■ Your objective: Look in the data below for the line that has "In trial 6, how", then print exactly every line from there through the line that has "In trial 7, does", leaving pictures out.

■ Source material:

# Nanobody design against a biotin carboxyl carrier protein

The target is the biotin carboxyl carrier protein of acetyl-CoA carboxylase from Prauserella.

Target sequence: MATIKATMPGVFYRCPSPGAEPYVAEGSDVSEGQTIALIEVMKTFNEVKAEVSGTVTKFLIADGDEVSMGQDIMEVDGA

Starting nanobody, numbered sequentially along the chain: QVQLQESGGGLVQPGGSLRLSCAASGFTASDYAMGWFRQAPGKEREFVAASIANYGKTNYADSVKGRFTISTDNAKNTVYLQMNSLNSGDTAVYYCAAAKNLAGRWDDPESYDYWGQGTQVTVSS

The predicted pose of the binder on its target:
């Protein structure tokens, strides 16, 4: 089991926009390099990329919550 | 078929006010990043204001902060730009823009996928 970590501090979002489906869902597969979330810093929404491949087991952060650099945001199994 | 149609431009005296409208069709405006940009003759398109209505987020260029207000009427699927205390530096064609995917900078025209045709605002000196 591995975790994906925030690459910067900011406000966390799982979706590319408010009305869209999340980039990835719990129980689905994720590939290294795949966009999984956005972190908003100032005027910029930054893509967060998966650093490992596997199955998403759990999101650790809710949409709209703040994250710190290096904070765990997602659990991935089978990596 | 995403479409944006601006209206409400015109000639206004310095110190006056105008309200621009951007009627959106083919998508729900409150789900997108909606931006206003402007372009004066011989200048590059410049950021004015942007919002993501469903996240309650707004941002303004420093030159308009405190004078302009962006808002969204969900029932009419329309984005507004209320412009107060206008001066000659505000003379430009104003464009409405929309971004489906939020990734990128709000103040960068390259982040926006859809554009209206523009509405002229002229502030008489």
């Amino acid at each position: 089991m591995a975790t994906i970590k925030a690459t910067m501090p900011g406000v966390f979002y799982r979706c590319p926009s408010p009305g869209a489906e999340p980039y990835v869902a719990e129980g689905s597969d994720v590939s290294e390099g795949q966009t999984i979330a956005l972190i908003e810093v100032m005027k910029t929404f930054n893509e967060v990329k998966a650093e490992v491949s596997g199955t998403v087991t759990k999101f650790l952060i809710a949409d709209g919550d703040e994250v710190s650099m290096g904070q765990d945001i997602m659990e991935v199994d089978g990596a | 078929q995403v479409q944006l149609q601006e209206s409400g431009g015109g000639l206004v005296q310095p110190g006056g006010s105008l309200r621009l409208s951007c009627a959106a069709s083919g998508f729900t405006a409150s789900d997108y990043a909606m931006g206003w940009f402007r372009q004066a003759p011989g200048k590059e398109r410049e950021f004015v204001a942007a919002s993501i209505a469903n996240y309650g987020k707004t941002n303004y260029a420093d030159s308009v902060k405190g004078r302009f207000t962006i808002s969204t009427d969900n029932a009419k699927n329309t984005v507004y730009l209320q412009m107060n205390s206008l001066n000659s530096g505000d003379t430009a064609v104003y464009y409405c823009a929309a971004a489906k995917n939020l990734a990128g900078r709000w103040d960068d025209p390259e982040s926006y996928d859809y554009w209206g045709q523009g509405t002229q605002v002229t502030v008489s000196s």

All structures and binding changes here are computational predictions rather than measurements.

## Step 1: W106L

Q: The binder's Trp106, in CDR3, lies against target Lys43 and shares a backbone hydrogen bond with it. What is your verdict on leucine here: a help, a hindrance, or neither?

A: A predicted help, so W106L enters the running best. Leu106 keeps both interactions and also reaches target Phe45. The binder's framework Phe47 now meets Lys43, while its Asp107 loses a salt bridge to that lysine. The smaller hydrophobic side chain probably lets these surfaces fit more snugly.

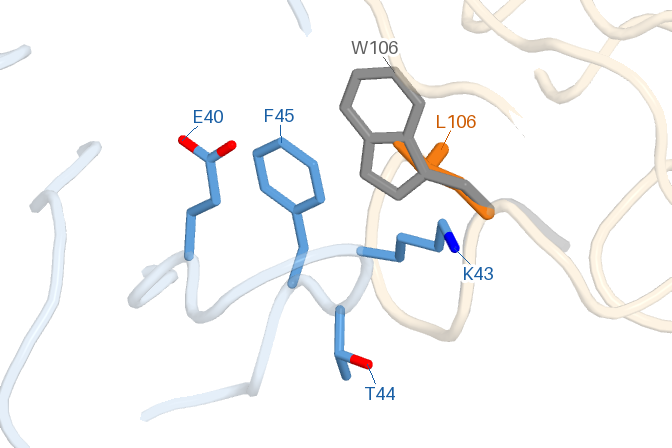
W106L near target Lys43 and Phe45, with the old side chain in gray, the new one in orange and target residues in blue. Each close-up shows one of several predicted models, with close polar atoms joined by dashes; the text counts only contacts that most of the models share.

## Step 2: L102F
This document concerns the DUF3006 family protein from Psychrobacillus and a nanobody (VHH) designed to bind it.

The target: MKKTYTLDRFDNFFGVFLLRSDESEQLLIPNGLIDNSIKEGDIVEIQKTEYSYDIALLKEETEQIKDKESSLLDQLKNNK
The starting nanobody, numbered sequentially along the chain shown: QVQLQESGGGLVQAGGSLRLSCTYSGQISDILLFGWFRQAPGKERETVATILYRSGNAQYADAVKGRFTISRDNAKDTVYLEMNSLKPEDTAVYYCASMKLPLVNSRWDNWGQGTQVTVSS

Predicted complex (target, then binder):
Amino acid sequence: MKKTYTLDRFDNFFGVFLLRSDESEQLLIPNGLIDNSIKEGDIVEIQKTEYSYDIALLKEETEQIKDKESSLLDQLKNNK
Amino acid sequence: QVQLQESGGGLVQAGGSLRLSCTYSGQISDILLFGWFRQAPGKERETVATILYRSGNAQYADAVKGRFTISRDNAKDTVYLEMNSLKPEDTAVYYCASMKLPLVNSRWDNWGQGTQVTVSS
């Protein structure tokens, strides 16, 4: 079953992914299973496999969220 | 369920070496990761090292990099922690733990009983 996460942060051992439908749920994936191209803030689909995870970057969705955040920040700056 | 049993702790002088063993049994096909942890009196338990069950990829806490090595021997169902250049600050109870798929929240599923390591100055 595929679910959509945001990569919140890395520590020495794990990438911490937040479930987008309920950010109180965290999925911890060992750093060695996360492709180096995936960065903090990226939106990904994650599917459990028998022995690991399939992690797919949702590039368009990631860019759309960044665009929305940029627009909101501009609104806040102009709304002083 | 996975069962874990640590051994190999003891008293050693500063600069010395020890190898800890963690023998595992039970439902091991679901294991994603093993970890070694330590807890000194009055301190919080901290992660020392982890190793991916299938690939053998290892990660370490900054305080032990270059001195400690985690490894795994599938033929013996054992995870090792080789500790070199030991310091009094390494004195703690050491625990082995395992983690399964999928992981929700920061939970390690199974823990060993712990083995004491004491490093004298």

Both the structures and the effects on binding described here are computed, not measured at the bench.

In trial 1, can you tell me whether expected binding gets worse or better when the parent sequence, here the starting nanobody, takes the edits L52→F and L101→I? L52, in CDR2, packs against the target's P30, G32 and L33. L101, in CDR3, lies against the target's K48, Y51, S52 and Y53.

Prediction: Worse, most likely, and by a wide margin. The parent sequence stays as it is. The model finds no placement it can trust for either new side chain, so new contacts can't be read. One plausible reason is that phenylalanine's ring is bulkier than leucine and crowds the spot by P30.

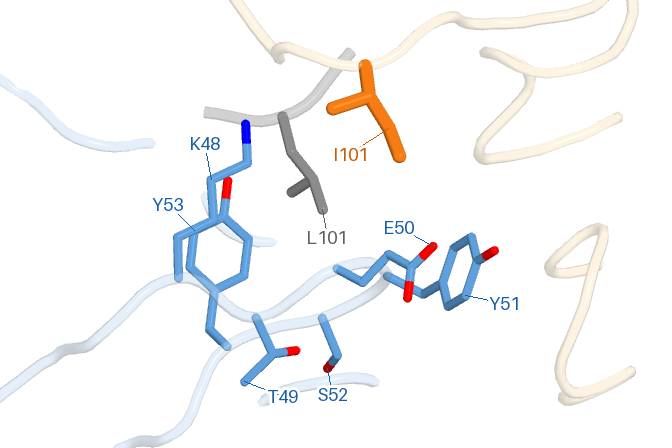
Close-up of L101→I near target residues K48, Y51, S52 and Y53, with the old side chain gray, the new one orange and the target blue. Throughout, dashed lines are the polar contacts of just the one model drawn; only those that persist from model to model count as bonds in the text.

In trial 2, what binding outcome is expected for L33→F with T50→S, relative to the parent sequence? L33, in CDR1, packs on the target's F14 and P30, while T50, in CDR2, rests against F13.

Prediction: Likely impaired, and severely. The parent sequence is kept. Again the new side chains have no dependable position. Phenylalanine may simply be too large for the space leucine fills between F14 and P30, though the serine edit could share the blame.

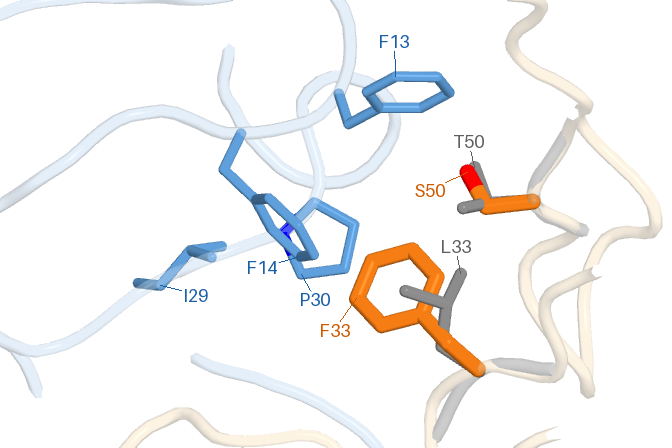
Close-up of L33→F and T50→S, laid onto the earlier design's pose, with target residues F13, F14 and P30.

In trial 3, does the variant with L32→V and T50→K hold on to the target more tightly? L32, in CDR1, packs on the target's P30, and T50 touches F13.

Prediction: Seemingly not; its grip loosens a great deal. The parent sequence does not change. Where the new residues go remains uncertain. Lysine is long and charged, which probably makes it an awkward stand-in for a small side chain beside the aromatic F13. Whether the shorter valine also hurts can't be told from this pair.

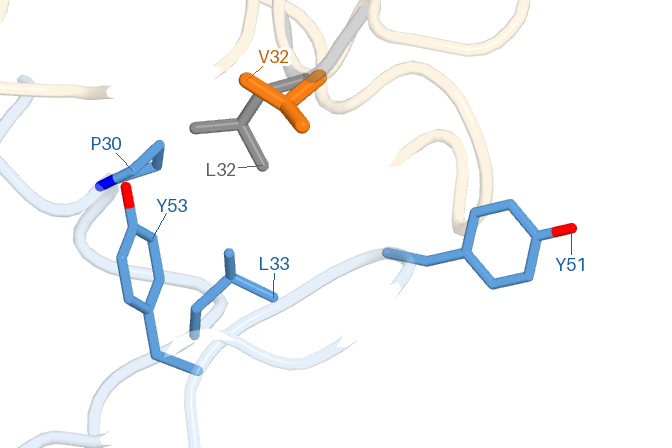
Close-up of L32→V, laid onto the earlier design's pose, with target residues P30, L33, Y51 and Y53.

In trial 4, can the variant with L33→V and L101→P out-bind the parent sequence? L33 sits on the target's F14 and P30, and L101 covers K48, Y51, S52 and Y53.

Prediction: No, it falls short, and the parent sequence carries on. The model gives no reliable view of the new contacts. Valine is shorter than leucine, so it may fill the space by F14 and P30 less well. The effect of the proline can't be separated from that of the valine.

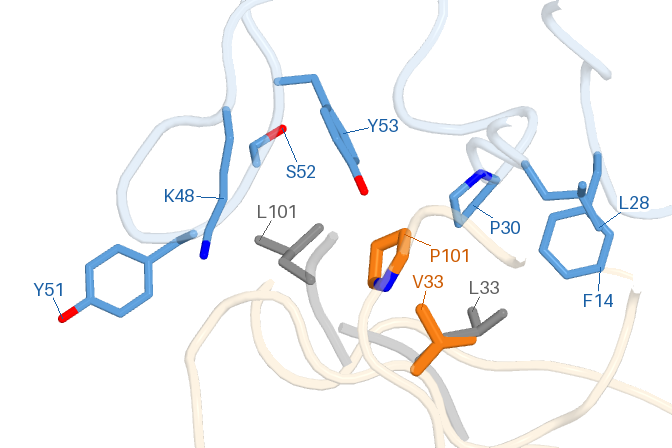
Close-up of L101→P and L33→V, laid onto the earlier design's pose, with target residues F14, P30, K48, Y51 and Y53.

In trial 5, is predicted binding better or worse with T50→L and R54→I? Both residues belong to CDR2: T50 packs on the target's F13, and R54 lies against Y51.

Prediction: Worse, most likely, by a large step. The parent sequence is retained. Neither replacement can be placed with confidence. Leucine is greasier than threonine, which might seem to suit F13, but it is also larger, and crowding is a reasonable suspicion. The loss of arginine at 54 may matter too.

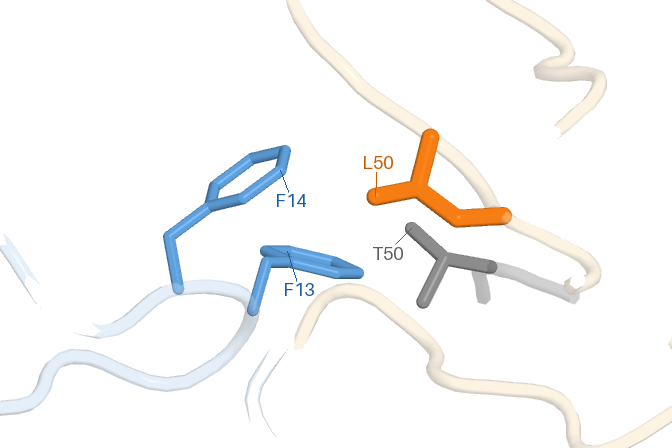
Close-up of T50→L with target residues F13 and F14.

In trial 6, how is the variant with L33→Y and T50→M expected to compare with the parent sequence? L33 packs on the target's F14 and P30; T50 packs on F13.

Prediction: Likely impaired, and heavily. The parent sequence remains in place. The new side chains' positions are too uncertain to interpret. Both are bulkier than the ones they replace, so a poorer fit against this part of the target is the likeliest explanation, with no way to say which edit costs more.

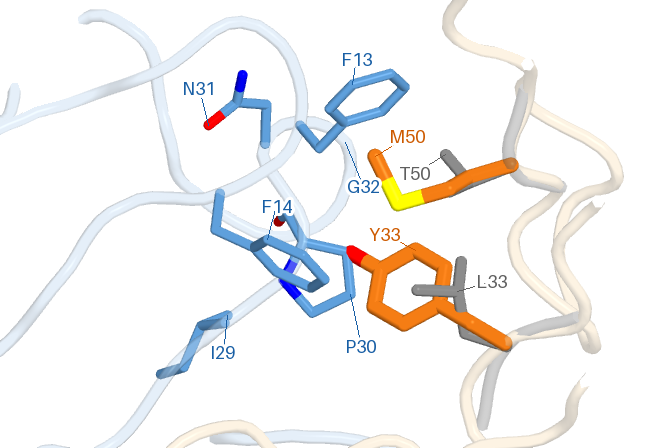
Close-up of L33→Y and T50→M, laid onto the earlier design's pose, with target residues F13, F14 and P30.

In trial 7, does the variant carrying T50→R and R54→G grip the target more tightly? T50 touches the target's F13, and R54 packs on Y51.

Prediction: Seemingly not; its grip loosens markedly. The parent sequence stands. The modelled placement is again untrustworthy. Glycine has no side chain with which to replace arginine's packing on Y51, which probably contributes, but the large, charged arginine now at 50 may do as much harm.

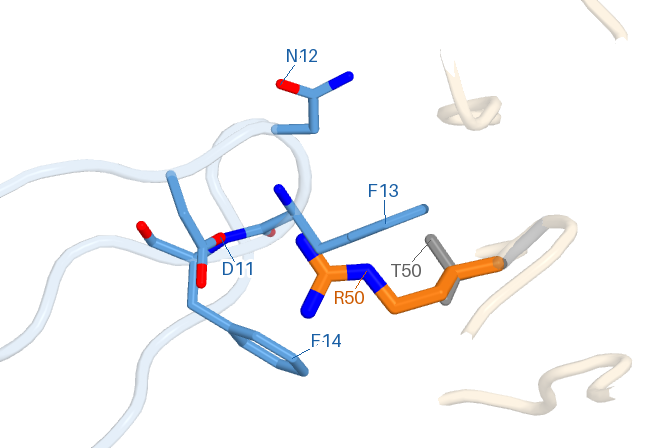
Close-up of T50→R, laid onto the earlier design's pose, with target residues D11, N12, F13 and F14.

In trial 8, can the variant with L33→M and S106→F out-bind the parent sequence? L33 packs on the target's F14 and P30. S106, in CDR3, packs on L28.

■ Solved exercise:
In trial 6, how is the variant with L33→Y and T50→M expected to compare with the parent sequence? L33 packs on the target's F14 and P30; T50 packs on F13.

Prediction: Likely impaired, and heavily. The parent sequence remains in place. The new side chains' positions are too uncertain to interpret. Both are bulkier than the ones they replace, so a poorer fit against this part of the target is the likeliest explanation, with no way to say which edit costs more.

Close-up of L33→Y and T50→M, laid onto the earlier design's pose, with target residues F13, F14 and P30.

In trial 7, does the variant carrying T50→R and R54→G grip the target more tightly? T50 touches the target's F13, and R54 packs on Y51.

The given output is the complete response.